项目摘要 最具侵袭性的脑肿瘤类型，IV级胶质瘤称为胶质母细胞瘤（GBM），是少数几种肿瘤之一。 在过去的几十年里，这些类型的预后很差，生存率的改善也很小。对于GBM，与其他 在实体癌中，肿瘤内异质性可能是介导治疗反应的重要因素。在 特别是静止期的G 0样亚群可能产生对治疗有更强反应的肿瘤 方案，并允许标准护理（SOC）后肿瘤再生长。然而，G 0样肿瘤群体是 目前尚不明确，即使在单细胞基因组学应用于GBM之后。我们未能充分理解和 实验模型静态/G 0类状态代表了一个关键的知识差距，但也是一个关键的机会， 对于神经胶质瘤和其他癌症，因为中和G 0细胞可以有效地防止放化疗抵抗 和肿瘤复发。 这项资助的目的是提供GBM肿瘤中G 0样状态的功能和分子定义， 在目标1中，我们将定义控制长期和短期静止的分子网络， 使用新的G 0报告系统与单细胞基因组分析相结合，在GBM患者肿瘤中观察到的状态。 在目标2中，我们将检验休眠的G 0 GBM细胞具有独特的RNA和染色质特征的假设 SOC存活和肿瘤再生长所需的。
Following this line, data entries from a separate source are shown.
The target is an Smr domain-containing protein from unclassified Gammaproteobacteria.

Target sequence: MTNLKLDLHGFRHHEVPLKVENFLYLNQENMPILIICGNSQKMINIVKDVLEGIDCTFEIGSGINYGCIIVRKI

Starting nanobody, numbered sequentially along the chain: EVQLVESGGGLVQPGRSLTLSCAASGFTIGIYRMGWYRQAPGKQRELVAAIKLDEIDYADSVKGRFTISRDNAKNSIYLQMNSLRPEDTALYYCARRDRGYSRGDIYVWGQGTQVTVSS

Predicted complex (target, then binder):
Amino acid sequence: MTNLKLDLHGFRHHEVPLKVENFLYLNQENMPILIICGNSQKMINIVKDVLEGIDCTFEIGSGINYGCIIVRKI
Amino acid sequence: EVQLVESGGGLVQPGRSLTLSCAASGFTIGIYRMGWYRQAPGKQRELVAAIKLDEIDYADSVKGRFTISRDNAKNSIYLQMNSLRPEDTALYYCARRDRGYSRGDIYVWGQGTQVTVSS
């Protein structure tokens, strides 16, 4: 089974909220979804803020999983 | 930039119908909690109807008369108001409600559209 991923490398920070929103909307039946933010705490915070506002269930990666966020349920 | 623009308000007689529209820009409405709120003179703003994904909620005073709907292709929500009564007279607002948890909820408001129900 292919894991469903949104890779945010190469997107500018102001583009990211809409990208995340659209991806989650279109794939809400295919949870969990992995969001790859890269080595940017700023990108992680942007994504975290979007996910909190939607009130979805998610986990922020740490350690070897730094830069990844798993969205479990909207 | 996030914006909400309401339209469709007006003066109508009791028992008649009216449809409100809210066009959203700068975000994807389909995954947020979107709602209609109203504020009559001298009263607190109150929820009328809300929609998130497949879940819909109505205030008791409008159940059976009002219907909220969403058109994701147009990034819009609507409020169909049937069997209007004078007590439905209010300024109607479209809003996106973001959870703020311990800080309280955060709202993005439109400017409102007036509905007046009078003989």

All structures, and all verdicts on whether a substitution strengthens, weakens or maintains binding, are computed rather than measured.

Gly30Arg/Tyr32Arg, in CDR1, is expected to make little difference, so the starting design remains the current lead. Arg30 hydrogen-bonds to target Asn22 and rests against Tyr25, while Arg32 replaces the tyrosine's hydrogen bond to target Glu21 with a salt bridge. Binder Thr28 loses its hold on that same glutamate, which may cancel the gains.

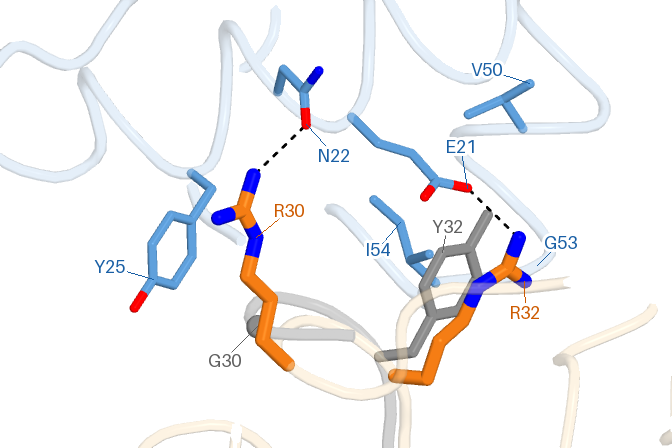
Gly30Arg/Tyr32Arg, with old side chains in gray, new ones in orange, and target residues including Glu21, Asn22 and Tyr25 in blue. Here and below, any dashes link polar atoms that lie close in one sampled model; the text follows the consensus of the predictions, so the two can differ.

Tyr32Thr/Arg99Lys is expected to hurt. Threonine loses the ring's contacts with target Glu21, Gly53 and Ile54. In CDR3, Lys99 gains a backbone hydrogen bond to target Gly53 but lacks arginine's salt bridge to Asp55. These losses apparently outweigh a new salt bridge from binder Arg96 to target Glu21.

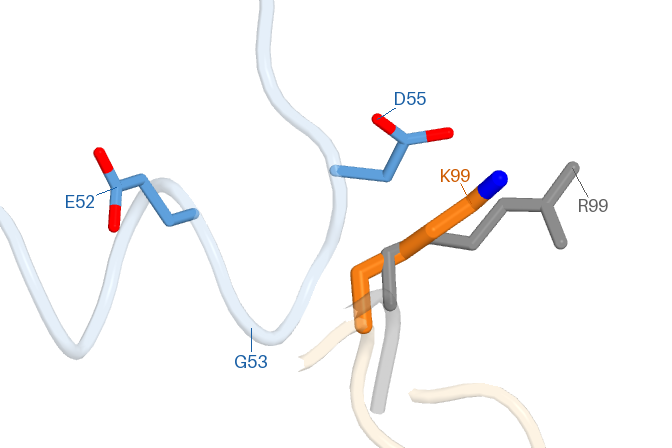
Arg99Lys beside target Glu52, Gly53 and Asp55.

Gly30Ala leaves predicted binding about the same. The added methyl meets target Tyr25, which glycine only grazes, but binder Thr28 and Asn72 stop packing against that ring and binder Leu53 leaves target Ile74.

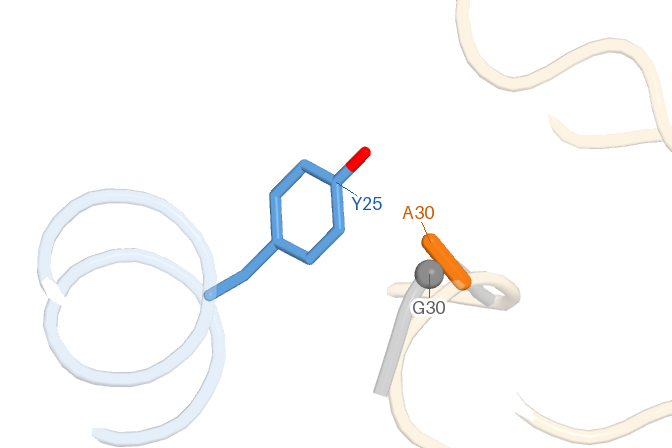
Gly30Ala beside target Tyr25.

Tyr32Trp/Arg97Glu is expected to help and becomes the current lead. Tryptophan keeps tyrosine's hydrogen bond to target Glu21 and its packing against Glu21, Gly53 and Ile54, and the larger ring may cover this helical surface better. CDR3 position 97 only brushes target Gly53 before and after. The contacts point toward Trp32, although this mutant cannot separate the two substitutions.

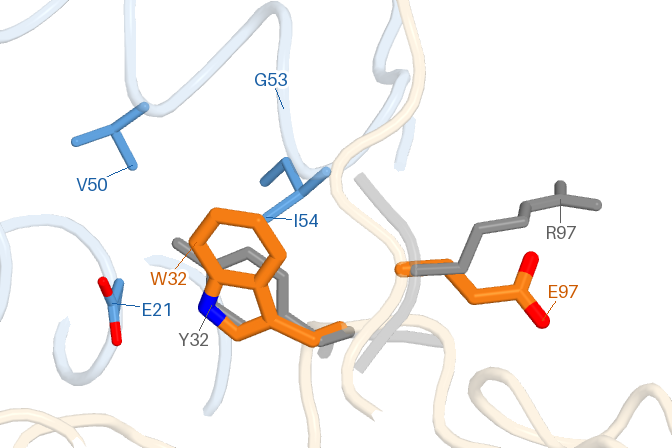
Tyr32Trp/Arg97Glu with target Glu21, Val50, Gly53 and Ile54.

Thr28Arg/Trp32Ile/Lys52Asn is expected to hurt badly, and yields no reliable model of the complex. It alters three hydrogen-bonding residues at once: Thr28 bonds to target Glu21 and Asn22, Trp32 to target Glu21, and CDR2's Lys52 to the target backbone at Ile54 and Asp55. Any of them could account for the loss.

在目标3中，我们将研究并命名NuA 4/KAT 5赖氨酸 乙酰转移酶复合物作为GBM中G 0样状态的关键调节剂和候选治疗靶点。 目标建立在强大的初步数据之上，包括：创建基于机器学习的方法， 鉴定胶质瘤中的G 0样细胞，单细胞RNA的综合分析和原发性和 PDX GBM肿瘤与标准护理，功能基因组筛选，以确定GBM G 0的调节因子， 实验模型来功能性地剖析GBM肿瘤模型中的G 0状态。 如果成功的话，这项资助将为GBM G 0样状态产生一个新的工作模型，提供关键基因和基因治疗。 与G 0相关的网络，以及用于识别临床样本中G 0样状态的分析工具。它还将 定义这些人群对SOC的反应，并在复发期间改变肿瘤动力学。最后，它将提供 一种新的治疗策略的数据，“降级”，其中IV级肿瘤的侵袭性较低， 触发肿瘤细胞中延长或永久的G 0样状态。